Records contained in a dataset:
========================================
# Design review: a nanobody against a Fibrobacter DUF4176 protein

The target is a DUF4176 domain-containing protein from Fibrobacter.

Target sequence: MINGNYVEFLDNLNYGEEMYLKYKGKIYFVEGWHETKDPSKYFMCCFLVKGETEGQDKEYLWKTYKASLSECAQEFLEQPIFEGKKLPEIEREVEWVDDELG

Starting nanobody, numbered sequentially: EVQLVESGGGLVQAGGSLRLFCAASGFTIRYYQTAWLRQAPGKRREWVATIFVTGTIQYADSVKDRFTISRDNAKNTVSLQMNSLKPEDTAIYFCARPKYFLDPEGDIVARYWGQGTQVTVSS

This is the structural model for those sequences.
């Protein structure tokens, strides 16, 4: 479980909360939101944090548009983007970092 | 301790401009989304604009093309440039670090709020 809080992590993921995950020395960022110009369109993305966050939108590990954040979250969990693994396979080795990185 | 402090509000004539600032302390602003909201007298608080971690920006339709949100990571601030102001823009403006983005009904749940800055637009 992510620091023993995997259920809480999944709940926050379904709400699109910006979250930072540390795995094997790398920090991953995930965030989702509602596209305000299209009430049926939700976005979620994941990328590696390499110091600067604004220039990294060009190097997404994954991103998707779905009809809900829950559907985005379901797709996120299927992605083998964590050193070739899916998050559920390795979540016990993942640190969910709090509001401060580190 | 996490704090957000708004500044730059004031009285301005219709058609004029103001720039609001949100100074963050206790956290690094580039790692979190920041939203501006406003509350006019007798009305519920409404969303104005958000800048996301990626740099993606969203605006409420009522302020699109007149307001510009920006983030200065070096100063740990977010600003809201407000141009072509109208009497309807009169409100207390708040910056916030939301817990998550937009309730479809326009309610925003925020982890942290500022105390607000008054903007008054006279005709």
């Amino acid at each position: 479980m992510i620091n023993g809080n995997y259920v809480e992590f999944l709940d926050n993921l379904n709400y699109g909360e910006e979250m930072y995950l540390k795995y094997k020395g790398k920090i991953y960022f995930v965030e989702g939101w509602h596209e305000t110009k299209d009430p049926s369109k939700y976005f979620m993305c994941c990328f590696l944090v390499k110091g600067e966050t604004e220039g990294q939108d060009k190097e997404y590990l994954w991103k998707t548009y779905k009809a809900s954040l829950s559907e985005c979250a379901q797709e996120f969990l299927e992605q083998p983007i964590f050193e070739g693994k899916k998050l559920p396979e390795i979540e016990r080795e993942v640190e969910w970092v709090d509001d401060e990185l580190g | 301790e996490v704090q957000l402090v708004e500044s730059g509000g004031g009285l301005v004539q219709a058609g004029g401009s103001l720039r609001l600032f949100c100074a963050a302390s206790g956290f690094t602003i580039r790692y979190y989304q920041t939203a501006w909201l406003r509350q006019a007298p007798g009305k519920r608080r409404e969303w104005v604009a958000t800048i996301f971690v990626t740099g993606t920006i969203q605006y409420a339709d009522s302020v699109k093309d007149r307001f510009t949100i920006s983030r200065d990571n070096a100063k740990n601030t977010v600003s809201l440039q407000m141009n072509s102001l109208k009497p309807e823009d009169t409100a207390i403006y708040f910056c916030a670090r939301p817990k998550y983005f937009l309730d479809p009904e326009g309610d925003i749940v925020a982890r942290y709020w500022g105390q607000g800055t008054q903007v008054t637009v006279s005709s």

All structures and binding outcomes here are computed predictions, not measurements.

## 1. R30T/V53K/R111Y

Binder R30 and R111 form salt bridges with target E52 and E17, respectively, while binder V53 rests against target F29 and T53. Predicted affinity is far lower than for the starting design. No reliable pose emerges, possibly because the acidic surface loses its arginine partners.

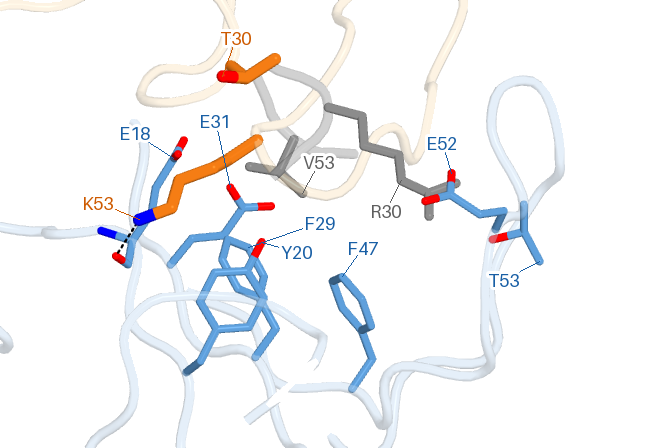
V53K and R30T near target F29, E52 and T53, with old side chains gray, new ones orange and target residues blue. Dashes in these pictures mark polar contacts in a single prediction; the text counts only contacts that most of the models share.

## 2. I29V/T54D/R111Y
========================================
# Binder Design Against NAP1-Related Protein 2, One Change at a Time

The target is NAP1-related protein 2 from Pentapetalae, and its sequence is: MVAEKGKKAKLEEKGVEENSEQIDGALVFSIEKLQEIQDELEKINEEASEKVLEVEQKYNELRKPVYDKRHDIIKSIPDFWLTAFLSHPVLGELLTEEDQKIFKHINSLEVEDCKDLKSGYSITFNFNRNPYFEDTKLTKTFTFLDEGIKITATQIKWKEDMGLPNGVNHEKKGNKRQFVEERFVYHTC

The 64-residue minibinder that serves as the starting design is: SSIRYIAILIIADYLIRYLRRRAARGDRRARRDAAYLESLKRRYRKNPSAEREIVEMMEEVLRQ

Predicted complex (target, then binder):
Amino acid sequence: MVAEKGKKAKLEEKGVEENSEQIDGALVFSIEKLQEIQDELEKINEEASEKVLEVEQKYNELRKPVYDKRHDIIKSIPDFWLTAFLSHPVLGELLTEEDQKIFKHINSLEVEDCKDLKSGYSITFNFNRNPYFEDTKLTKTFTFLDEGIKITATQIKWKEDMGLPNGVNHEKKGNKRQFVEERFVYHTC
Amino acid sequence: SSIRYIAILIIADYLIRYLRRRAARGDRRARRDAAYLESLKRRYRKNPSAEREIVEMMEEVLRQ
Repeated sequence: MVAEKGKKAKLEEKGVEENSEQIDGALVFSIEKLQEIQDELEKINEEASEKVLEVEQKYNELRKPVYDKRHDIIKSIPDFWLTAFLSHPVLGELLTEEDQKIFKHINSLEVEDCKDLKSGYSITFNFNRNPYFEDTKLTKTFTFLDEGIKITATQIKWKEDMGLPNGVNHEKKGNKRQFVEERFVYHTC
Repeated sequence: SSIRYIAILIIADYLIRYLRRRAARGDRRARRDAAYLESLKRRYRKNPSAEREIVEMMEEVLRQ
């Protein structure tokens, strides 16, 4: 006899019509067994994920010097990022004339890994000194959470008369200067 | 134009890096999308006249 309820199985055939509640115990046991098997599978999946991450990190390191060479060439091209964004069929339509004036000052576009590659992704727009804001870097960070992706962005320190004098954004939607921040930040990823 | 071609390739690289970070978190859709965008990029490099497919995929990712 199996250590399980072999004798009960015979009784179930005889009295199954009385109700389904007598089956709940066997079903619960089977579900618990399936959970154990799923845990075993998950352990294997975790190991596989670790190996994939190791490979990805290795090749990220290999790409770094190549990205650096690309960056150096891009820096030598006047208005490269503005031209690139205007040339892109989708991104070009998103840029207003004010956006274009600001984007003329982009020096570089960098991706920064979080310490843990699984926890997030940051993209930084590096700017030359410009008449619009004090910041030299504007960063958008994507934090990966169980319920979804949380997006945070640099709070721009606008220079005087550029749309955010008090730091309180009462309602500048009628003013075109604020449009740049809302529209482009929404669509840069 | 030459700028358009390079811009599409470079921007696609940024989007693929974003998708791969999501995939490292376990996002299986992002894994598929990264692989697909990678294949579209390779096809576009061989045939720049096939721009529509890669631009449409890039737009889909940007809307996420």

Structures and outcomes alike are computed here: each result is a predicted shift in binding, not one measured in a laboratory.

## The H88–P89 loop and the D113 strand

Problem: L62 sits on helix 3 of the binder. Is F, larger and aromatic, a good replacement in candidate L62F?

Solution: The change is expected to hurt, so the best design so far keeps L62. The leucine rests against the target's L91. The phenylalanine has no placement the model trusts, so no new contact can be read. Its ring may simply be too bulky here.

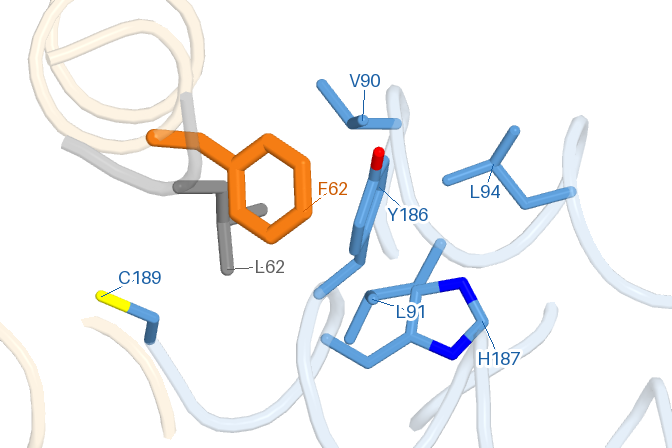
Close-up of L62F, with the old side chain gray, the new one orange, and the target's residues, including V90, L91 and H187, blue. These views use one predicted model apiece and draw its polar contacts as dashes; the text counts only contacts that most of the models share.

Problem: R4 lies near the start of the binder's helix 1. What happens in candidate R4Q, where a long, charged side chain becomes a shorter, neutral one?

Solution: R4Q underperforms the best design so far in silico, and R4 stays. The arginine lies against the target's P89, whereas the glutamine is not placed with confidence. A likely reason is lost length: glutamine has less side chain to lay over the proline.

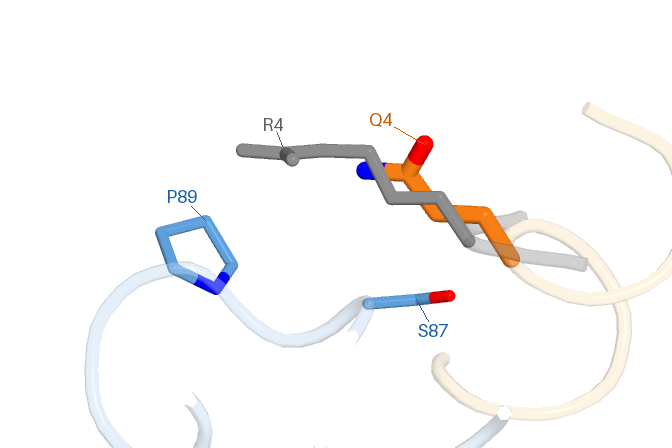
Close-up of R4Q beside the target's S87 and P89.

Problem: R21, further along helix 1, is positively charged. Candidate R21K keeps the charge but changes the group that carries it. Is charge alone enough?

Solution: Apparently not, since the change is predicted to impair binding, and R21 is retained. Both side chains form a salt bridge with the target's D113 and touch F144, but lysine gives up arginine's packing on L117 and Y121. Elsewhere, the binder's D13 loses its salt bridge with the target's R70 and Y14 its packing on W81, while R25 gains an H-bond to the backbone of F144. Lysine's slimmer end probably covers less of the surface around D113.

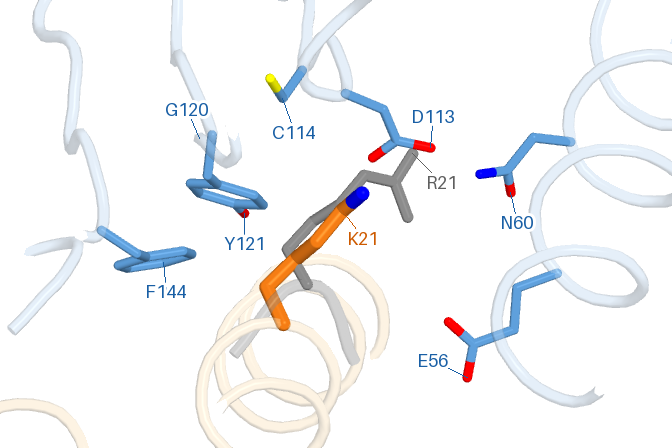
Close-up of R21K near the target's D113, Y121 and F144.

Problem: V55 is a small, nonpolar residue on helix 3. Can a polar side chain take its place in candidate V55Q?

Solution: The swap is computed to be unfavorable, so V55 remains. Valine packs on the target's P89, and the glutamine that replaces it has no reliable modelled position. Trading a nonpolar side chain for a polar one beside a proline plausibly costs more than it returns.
========================================
■ PROBLEM TO WORK ON ■
Copy all lines of the records that have the string "from" in them.

■ THE COMPLETED TASK ■
The target is a DUF4176 domain-containing protein from Fibrobacter.
The target is NAP1-related protein 2 from Pentapetalae, and its sequence is: MVAEKGKKAKLEEKGVEENSEQIDGALVFSIEKLQEIQDELEKINEEASEKVLEVEQKYNELRKPVYDKRHDIIKSIPDFWLTAFLSHPVLGELLTEEDQKIFKHINSLEVEDCKDLKSGYSITFNFNRNPYFEDTKLTKTFTFLDEGIKITATQIKWKEDMGLPNGVNHEKKGNKRQFVEERFVYHTC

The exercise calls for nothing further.